My mental and emotional health may be a bit shaky.  I’m not going crazy, it’s a bi-product of having a high stress job overseas and the normal process of reverse culture shock.  It isn’t true for everyone, but they tell me it’s not unusual for people in re-entry to find themselves experiencing some depression, anxiety, PTSD type symptoms.  It’s not necessarily because something happened on the field.  It does not mean I’m doing something wrong in re-entry.  It’s not because you are doing something wrong.  Sometimes it’s just because living overseas is a high stress job, and we can’t escape the toll it can take on our emotional and mental health.

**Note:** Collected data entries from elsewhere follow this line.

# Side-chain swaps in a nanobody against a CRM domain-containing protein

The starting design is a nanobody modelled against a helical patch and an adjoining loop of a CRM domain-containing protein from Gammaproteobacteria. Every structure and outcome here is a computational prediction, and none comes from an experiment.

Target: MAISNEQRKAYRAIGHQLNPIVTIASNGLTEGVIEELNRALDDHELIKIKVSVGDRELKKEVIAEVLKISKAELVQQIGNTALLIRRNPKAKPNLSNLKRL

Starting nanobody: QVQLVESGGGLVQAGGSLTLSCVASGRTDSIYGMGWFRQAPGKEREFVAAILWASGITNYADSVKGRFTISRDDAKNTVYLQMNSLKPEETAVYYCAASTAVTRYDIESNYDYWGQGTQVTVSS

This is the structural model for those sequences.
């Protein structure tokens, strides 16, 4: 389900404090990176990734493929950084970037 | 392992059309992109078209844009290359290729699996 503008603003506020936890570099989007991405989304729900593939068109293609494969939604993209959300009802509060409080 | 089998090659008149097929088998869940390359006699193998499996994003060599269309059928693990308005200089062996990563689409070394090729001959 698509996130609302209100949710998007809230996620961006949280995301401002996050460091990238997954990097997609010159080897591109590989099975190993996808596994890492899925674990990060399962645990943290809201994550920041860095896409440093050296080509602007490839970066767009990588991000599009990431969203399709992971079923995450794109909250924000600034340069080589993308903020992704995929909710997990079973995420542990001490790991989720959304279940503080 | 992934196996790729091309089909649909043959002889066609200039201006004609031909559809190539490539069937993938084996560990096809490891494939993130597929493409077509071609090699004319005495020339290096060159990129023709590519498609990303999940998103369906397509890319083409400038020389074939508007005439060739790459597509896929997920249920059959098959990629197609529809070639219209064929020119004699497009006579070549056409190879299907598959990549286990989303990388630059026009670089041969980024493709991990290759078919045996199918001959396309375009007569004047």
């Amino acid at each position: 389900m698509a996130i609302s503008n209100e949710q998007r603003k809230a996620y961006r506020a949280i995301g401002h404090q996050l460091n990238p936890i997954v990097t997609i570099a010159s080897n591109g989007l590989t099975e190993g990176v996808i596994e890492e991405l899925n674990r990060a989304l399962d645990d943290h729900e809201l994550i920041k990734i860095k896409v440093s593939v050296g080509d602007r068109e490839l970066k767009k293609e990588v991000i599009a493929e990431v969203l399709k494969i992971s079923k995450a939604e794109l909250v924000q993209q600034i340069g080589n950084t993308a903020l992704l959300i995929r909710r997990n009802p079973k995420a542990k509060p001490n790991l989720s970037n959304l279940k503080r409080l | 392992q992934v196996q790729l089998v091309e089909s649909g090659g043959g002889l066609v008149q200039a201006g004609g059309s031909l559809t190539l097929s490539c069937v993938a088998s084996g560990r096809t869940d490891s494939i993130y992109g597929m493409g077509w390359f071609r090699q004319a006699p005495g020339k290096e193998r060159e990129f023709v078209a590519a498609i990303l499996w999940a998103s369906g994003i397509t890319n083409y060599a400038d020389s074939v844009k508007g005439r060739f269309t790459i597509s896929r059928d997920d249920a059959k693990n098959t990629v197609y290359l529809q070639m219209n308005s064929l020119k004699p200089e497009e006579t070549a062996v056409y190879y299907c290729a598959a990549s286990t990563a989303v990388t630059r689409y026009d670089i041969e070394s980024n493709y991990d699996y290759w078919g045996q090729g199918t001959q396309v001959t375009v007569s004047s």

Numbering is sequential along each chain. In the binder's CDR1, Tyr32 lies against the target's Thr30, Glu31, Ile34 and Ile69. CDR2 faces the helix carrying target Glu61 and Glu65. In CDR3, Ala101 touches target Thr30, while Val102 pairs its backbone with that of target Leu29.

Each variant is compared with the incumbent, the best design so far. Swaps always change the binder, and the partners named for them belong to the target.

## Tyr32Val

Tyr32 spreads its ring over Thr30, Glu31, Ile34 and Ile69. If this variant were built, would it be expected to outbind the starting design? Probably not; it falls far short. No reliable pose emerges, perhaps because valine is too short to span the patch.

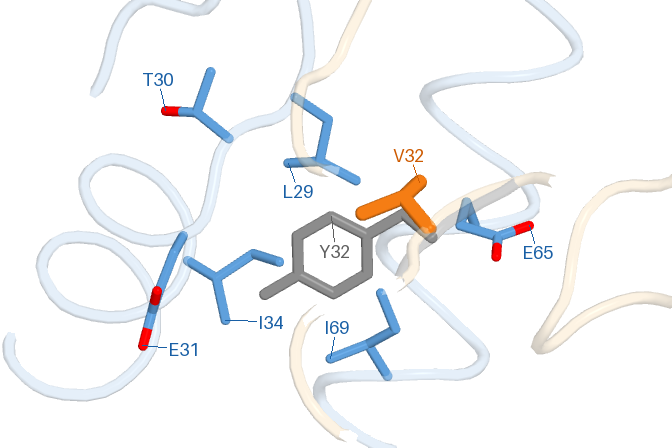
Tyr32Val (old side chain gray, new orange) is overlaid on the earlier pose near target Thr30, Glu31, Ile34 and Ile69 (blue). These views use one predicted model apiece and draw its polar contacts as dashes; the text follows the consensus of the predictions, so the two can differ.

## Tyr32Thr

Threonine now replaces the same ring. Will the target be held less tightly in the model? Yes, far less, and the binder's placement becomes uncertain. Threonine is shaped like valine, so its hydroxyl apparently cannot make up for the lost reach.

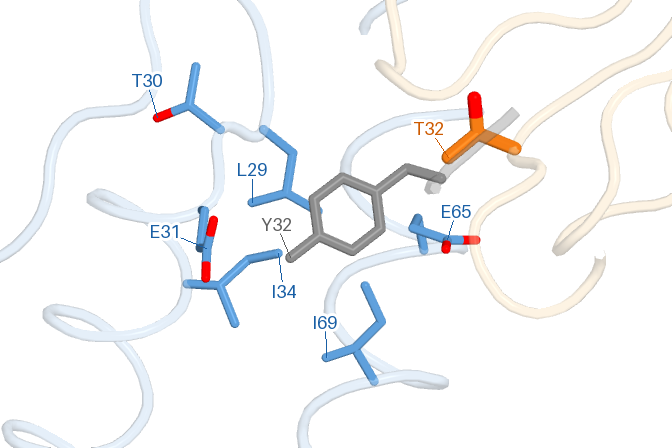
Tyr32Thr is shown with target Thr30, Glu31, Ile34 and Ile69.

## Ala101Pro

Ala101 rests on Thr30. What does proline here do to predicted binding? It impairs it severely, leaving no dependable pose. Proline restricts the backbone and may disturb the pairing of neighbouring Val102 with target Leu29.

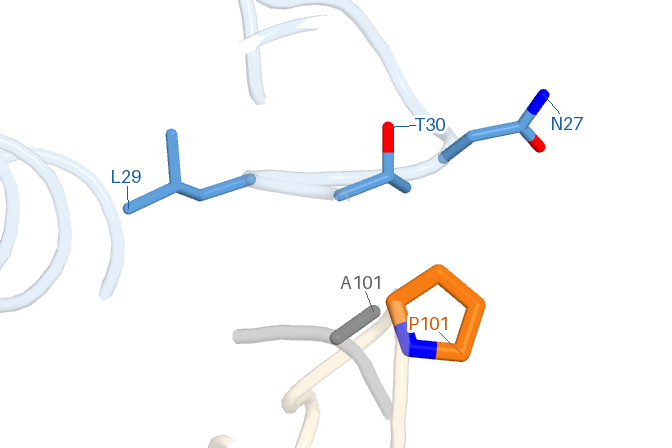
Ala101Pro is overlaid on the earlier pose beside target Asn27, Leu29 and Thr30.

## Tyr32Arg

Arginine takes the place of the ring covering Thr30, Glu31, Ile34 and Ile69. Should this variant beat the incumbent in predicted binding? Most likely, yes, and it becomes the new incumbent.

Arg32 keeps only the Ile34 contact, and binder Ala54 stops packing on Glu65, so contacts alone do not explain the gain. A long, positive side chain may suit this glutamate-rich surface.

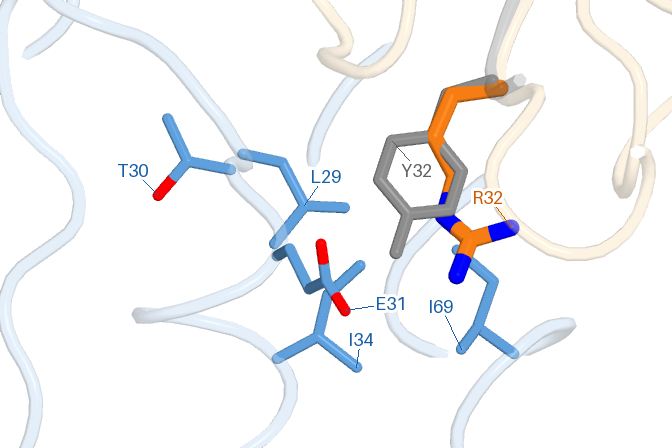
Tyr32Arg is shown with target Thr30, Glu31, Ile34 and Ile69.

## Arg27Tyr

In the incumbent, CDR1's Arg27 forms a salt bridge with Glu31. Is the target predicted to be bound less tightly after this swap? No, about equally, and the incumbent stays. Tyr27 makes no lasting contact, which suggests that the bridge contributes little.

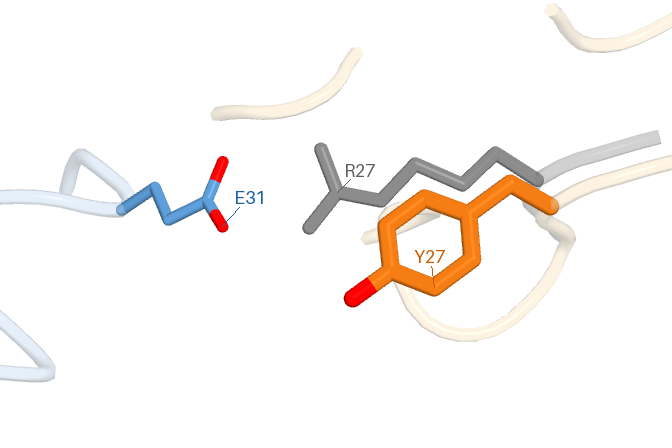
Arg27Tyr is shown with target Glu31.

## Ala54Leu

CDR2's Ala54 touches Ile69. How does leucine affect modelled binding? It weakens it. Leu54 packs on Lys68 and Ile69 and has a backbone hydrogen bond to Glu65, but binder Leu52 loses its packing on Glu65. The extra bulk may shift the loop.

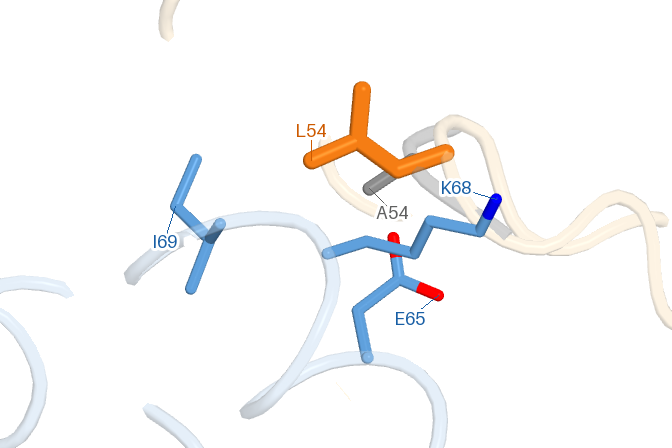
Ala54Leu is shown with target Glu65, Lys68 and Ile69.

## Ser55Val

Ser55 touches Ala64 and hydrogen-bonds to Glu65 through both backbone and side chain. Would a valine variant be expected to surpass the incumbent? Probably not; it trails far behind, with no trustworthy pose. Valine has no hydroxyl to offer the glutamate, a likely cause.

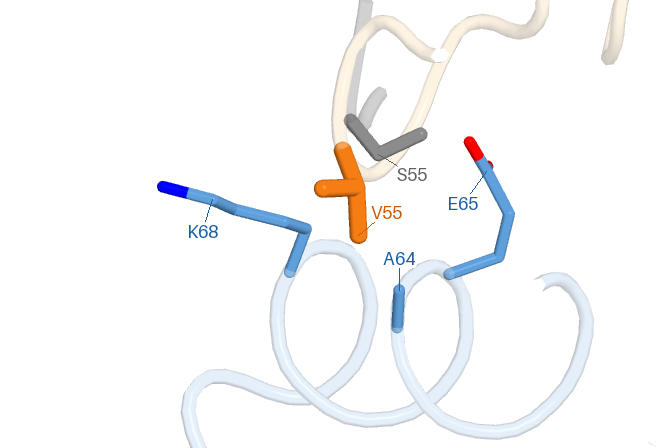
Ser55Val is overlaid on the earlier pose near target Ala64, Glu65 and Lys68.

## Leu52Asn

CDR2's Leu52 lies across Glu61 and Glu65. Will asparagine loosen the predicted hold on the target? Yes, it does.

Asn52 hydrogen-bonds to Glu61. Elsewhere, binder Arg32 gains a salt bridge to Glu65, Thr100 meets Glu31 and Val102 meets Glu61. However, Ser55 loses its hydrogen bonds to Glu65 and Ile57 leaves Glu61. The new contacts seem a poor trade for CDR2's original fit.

It is such a gift when people genuinely ask me how I’m doing.  If I’m struggling in these areas, please don’t freak out.  Remind me that this is a part of transition for some people {without minimizing what I’m feeling}.  Encourage me to talk to a professional who has experience working with those who’ve lived overseas.  If I’m scared to go by myself, go with me.  Ask me what my triggers are.  Ask how you can help.  Celebrate when I invest my time and energy in things that will strengthen my emotional health {sometimes I feel selfish to be focusing on these things}.  It helps to have other people say it’s important.  Remind me that this is just a season.  Sometimes the scariest part is thinking I will feel this way forever.  What a gift it is to have people in my life who don’t offer the quick fix answers but who are willing to walk with me on this journey.
I just want to be a normal person!  Please don’t assume I’m super spiritual or don’t struggle just because I’ve been employed in full time ministry overseas.  I just want to be me.  I just want to have friends.  I’m not a superstar.  This for me is the hardest season my spiritual life has ever gone through…and some days I need people who are OK with listening to my doubts and questions, and who don’t assume that I’ve got it all together.  It is so life giving when I feel a freedom to be me {with all of the good and complicated parts}.
If it seems like I don’t know what I want…it’s because I don’t!  Living overseas confused my identity in a big way!  There are parts of the old me and parts of the new me that are all mixed up inside.  It’s going to take some time to sort all that out.  I’m not the same person who moved to the field.  I’m also not the same person here as I was overseas.  You may find that I change my mind about what I want from one day to another.  It may take me a while to figure out things like what church I like or what part of town I want to live in.  And just to warn you, it probably won’t be the same decision I made before I moved overseas.    It’s like I’m having to figure out “who do I want to be when I grow up” all over again.  Please be patient with my pursuit of identity.  It really helps when you speak into my life what you feel like my gifts, talents, and aptitudes are.  As you talk about it, I can start to figure out again who I am.   It’s also a gift to me when you invite me to do new things, and encourage me to explore who I am.  Telling me who I should be won’t work.  I have to figure this one out on my own.
You are more important then you know!  I cannot do re-entry without you.  I need caring people in my life for this season as much as I did when I lived internationally.  Thank you for your patience, your concern, your listening ear, your companionship.  I may not have the emotional energy to express how much your friendship means to me right now, but THANK YOU for walking the re-entry journey with me!